The present study revealed that BMI in men and BMI and WHtR in women were the powerful predictors of high non-HDL-C. In a similar study among Slovakian university students, a positive correlation was found between non-HDL-C and all obesity indices including BMI, WC, WHpR, and WHtR.[32] Non-HDL-C, unlike the other lipid parameters, considers the total amounts of cholesterol in all atherogenic lipoproteins including very low density lipoprotein (VLDL) and LDL-C.[21] Previous researches confirmed that non-HDL-C had a greater predictive power for cardiovascular risk factors compared to the conventional lipid parameters, particularly LDL-C.[33,34] Non-HDL-C is now considered as an important goal in both primary and secondary CVD prevention, as the European guidelines on the management of CVD, have suggested that achieving an optimal level of non-HDL-C should be regarded as the second goal of treatment in patients with hyperlipidemia.[35]

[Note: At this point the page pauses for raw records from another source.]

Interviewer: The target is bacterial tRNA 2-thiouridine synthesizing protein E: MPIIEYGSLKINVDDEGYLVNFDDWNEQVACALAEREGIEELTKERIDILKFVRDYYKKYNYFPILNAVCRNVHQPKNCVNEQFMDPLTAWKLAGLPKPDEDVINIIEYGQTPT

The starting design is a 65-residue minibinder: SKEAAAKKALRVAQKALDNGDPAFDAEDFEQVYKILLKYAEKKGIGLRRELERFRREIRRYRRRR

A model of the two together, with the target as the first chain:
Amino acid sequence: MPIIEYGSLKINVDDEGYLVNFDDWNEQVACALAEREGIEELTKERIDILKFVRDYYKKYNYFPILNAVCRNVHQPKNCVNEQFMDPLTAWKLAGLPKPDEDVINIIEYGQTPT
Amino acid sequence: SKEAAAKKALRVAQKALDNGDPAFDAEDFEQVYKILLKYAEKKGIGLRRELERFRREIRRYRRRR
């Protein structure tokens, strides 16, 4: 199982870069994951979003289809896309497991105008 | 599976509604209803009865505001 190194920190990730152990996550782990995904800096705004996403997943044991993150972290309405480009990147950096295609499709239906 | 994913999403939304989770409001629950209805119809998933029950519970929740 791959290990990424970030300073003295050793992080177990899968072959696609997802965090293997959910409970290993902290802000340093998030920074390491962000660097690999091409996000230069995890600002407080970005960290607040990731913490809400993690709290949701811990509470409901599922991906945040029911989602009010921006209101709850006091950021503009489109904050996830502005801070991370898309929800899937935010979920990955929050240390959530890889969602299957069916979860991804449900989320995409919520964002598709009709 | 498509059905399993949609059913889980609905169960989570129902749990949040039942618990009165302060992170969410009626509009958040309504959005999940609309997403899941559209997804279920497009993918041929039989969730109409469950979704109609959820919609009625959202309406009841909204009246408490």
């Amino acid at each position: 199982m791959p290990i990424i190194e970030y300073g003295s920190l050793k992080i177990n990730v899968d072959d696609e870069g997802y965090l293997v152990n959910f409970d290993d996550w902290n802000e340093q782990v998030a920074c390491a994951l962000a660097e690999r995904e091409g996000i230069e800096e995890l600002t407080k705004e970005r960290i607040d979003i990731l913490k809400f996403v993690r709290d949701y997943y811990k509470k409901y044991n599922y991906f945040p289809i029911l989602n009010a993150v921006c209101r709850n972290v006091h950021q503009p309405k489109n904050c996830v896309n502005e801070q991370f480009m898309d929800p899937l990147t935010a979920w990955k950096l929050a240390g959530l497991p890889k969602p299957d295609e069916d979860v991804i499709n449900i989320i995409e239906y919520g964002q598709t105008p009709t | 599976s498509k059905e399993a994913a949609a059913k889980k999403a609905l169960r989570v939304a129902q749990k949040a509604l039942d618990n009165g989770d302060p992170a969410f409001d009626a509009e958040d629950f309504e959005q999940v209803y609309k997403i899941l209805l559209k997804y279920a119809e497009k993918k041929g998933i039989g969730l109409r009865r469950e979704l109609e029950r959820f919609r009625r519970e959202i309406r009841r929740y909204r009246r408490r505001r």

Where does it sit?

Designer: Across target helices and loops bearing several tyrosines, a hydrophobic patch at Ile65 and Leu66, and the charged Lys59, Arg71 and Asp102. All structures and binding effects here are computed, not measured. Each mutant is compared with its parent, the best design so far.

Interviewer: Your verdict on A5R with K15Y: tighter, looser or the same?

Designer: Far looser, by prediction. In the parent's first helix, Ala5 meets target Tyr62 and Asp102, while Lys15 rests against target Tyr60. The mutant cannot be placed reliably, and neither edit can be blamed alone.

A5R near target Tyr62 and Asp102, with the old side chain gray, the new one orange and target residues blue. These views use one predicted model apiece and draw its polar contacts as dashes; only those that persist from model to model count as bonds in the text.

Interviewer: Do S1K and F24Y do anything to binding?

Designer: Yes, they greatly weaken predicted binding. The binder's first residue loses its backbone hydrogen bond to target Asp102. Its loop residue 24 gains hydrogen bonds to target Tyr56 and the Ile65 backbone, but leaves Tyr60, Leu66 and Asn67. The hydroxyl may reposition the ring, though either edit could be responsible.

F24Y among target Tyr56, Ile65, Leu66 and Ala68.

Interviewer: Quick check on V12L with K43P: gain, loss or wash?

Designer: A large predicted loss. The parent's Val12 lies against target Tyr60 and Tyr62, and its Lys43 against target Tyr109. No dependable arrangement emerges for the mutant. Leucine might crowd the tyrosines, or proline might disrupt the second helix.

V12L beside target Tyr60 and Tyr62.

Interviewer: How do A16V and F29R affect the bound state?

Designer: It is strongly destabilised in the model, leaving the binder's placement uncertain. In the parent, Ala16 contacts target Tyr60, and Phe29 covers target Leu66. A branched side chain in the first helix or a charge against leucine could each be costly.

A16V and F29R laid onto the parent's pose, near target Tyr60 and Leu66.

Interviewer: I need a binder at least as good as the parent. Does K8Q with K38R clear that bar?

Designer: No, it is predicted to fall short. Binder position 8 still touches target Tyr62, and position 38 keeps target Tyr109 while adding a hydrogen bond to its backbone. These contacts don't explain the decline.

The present study is one of the first in its kind that had conclusively assessed the relationship of obesity indices with well-established atherogenic parameters alongside the traditional lipid parameters among a group of young population. However, some limitations in this study should be addressed. The serum levels of apo B, A-I, and the apo B:Apo A-I ratio were not evaluated. It is proposed that the apoB:Apo A-I ratio which reflects the amounts of circulating plasma cholesterol, may be a better predictor of cardiovascular risk factors than simple lipid parameters.[36] Although it should be noted that previous studies reported a similar predictive power for TC: HDL-C and non-HDL-C with apoB:Apo A-I.[37,38] there is still no definite agreement on the optimal cutoff points for primary and secondary prevention of CVD which might limit the ability of this ratio in routine clinical visits.[6] Another possible limitation of this study might be the lower prevalence of overweight or obesity and lipid abnormalities among study group in comparison with similar reports that should be considered at the time of interpretation. Only 25% of participants were overweight or obese. However, the lower prevalence of the above-mentioned abnormalities among medical students in this study might be the result of their more knowledge about cardiovascular health-related issues as well as their closer adherence to these issues compared to the others. In addition, dietary intakes of study participants as well as other body composition parameters such as body fat percentage and lean body mass were not measured in this study. These parameters could give more precise information on obesity status. Further researches using these parameters are highly recommended.
Conclusions
The findings of the present study confirmed an association between obesity indices with lipid and atherogenic parameters. It could be inferred generally that BMI was the stronger predictor for most of classical lipid parameters and atherogenic parameters than central obesity indices in medical students. Since obesity indices and atherogenic parameters are simple, easy to use, quick, and noninvasive, it is promising that using them routinely could increase the efficiency of programs related to primary and secondary prevention of CVD.
Financial support and sponsorship
This study was funded by Zahedan University of Medical Sciences.
Conflicts of interest
There are no conflicts of interest.
Acknowledgments
Our thanks go to all medical students who actively participated in this study. Also, special thanks to Omid Sabetghadam for his valuable helping in sample collecting.